*** INPUT ***
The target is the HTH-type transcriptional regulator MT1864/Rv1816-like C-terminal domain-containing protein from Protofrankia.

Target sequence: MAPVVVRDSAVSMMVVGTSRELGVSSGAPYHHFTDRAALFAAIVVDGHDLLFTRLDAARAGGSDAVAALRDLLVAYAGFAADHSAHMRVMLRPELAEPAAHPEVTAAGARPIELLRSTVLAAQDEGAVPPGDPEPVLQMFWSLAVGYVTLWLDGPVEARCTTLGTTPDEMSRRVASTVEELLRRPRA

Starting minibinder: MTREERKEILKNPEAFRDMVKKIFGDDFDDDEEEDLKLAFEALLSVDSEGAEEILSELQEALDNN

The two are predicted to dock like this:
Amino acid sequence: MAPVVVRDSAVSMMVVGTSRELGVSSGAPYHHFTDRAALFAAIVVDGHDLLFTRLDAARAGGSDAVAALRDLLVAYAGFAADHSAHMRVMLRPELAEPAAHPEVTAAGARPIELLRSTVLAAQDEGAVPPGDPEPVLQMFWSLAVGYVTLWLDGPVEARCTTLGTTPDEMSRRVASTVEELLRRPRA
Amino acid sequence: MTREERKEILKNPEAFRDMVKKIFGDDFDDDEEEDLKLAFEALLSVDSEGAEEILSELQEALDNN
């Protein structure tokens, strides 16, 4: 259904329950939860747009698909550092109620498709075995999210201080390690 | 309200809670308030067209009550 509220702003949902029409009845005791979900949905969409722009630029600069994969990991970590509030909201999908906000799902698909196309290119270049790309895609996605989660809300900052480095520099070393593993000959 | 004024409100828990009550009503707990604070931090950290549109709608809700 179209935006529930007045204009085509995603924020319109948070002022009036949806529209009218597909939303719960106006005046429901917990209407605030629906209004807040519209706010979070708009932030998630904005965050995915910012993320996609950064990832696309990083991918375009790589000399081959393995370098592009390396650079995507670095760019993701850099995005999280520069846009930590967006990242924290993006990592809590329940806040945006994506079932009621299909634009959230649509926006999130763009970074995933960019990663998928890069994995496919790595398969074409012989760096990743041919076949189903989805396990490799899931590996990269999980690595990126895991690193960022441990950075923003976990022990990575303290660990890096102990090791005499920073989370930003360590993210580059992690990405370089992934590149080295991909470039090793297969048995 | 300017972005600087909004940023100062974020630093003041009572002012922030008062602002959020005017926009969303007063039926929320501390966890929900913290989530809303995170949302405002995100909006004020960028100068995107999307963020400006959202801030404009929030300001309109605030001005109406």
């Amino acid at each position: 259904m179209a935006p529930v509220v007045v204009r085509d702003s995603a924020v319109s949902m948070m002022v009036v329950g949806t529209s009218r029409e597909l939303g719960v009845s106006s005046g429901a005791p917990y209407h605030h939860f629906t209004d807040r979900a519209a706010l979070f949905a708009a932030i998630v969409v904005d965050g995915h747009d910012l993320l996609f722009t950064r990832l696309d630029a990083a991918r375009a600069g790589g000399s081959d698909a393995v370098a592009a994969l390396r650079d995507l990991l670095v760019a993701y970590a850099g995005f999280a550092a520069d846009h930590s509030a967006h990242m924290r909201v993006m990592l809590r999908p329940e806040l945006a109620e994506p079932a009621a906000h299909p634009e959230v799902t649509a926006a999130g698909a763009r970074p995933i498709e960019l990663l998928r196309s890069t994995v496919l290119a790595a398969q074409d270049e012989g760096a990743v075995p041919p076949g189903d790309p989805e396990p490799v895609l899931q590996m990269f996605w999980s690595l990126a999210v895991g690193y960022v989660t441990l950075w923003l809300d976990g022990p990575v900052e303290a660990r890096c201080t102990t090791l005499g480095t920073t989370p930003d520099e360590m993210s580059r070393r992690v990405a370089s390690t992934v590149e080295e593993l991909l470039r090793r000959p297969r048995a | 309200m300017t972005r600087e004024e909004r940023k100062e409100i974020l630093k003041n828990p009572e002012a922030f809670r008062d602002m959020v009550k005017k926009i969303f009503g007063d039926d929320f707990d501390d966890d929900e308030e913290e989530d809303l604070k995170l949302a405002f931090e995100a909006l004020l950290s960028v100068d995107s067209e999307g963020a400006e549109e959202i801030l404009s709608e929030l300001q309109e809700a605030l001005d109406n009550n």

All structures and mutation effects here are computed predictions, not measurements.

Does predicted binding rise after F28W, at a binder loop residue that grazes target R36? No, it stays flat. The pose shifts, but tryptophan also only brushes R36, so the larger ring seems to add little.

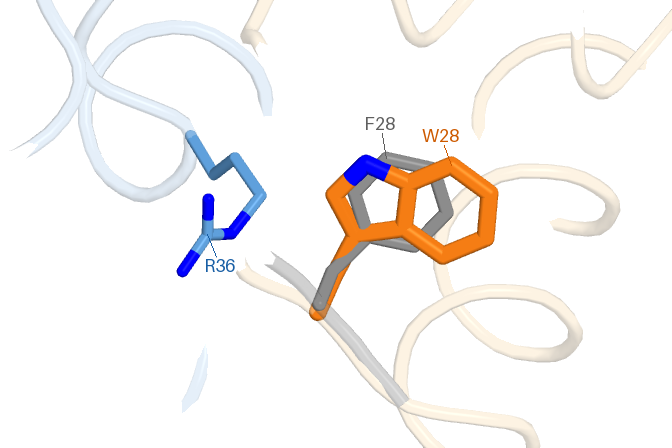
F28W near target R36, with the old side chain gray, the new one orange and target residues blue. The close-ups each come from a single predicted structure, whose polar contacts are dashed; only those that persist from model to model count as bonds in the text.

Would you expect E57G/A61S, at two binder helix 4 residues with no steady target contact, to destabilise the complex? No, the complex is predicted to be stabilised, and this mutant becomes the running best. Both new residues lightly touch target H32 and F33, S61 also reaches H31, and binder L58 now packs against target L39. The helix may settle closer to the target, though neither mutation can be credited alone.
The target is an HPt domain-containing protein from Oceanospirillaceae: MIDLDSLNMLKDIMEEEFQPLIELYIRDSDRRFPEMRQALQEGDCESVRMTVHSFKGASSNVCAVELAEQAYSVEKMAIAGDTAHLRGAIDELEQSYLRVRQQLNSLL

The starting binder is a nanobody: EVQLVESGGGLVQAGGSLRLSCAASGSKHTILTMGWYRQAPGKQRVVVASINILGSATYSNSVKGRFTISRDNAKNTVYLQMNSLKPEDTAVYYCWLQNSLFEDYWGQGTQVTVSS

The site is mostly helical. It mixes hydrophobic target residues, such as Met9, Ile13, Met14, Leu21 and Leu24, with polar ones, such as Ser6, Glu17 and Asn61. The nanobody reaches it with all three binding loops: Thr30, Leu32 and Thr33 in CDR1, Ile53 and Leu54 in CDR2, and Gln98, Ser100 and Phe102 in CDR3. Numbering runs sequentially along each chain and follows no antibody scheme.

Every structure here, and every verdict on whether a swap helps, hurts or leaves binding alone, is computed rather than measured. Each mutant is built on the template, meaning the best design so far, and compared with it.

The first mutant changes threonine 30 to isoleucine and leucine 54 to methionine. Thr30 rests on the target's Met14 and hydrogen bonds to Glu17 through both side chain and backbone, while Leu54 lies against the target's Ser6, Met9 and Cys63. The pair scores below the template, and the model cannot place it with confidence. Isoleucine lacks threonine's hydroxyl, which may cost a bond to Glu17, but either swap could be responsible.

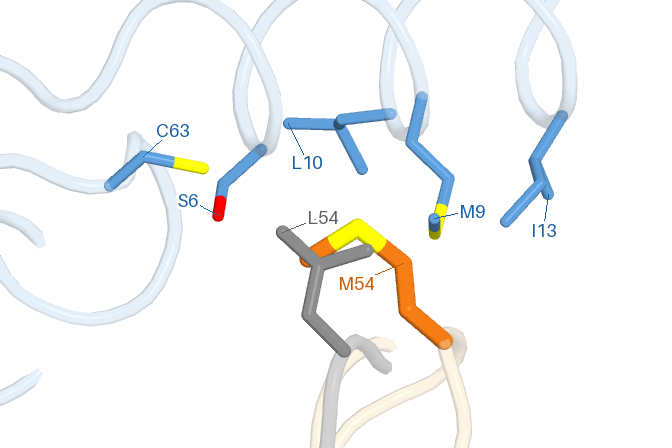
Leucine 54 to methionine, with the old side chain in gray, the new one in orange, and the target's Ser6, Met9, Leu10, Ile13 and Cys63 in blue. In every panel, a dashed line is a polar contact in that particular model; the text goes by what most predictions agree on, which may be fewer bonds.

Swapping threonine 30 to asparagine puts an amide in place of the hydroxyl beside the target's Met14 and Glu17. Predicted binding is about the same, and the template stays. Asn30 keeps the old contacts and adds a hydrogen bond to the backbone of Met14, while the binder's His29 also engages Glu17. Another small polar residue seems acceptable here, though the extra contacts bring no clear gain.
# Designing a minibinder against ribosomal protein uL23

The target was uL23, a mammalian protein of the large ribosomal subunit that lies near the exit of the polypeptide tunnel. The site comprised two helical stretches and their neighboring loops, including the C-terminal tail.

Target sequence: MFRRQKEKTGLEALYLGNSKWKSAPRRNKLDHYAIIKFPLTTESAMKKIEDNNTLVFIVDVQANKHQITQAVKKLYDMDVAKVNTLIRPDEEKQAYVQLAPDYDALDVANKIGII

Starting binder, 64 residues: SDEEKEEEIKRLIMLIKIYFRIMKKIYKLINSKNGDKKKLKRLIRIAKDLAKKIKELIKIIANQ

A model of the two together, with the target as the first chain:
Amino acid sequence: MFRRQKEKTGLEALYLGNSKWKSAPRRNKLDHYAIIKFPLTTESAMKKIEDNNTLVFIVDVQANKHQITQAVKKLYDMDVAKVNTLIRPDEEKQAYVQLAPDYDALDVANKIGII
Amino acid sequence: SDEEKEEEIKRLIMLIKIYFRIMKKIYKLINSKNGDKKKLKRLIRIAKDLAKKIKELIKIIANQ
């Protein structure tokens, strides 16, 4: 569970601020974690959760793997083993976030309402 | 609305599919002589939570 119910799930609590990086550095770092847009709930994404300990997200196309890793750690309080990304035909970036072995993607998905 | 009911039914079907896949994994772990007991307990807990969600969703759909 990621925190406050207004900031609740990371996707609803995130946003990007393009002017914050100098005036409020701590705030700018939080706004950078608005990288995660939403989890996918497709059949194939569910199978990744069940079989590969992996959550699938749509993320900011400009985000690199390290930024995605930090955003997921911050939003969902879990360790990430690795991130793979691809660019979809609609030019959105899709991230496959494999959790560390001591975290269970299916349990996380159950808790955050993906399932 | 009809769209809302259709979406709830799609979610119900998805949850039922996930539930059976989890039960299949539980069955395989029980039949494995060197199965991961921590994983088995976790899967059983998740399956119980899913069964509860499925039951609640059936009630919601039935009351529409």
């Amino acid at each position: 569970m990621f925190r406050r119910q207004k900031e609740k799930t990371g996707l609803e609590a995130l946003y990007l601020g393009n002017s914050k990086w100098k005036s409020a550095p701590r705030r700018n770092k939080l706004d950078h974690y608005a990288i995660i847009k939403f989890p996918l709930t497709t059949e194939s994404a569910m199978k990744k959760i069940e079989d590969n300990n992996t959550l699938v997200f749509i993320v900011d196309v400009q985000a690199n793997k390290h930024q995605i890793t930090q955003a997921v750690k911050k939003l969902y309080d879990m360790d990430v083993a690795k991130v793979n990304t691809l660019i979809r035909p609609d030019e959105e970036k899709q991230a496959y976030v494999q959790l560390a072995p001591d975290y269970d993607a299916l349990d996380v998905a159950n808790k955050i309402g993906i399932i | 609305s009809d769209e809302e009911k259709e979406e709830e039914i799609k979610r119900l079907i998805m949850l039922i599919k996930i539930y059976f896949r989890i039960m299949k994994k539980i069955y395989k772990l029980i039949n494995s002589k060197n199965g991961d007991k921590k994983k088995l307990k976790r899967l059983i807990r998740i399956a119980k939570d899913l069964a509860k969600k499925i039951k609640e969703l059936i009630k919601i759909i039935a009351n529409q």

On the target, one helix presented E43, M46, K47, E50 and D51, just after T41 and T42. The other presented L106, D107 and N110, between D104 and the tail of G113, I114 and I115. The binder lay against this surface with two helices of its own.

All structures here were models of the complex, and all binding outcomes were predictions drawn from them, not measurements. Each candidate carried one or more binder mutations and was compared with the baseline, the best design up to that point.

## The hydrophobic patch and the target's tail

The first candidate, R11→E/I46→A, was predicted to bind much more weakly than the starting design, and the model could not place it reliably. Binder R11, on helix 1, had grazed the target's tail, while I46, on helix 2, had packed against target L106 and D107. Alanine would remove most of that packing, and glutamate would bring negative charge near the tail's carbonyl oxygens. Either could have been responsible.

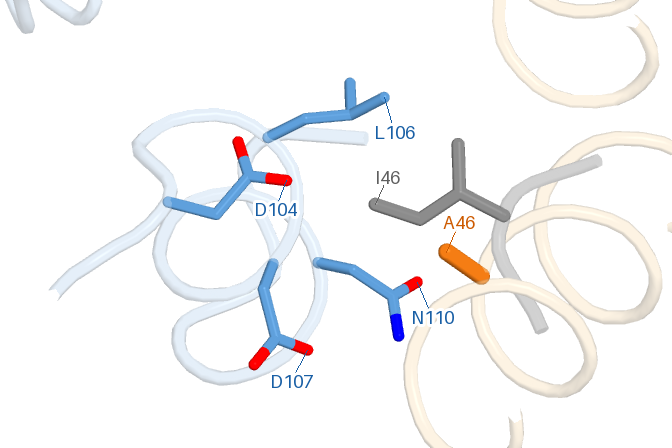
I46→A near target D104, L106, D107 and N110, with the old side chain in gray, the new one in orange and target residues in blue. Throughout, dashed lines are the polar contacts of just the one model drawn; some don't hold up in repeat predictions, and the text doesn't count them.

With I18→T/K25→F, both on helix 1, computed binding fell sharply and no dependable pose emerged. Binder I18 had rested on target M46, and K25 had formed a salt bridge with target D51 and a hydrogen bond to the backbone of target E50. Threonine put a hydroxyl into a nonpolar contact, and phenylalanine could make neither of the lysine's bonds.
*** End of INPUT ***
**WORK TO COMPLETE**. Write down again, exactly as given, only the lines above that fall from the line with "Leucine 54 to methionine, with" to the line with "Swapping threonine 30", inclusive.

**WRITTEN SOLUTION**.
Leucine 54 to methionine, with the old side chain in gray, the new one in orange, and the target's Ser6, Met9, Leu10, Ile13 and Cys63 in blue. In every panel, a dashed line is a polar contact in that particular model; the text goes by what most predictions agree on, which may be fewer bonds.

Swapping threonine 30 to asparagine puts an amide in place of the hydroxyl beside the target's Met14 and Glu17. Predicted binding is about the same, and the template stays. Asn30 keeps the old contacts and adds a hydrogen bond to the backbone of Met14, while the binder's His29 also engages Glu17. Another small polar residue seems acceptable here, though the extra contacts bring no clear gain.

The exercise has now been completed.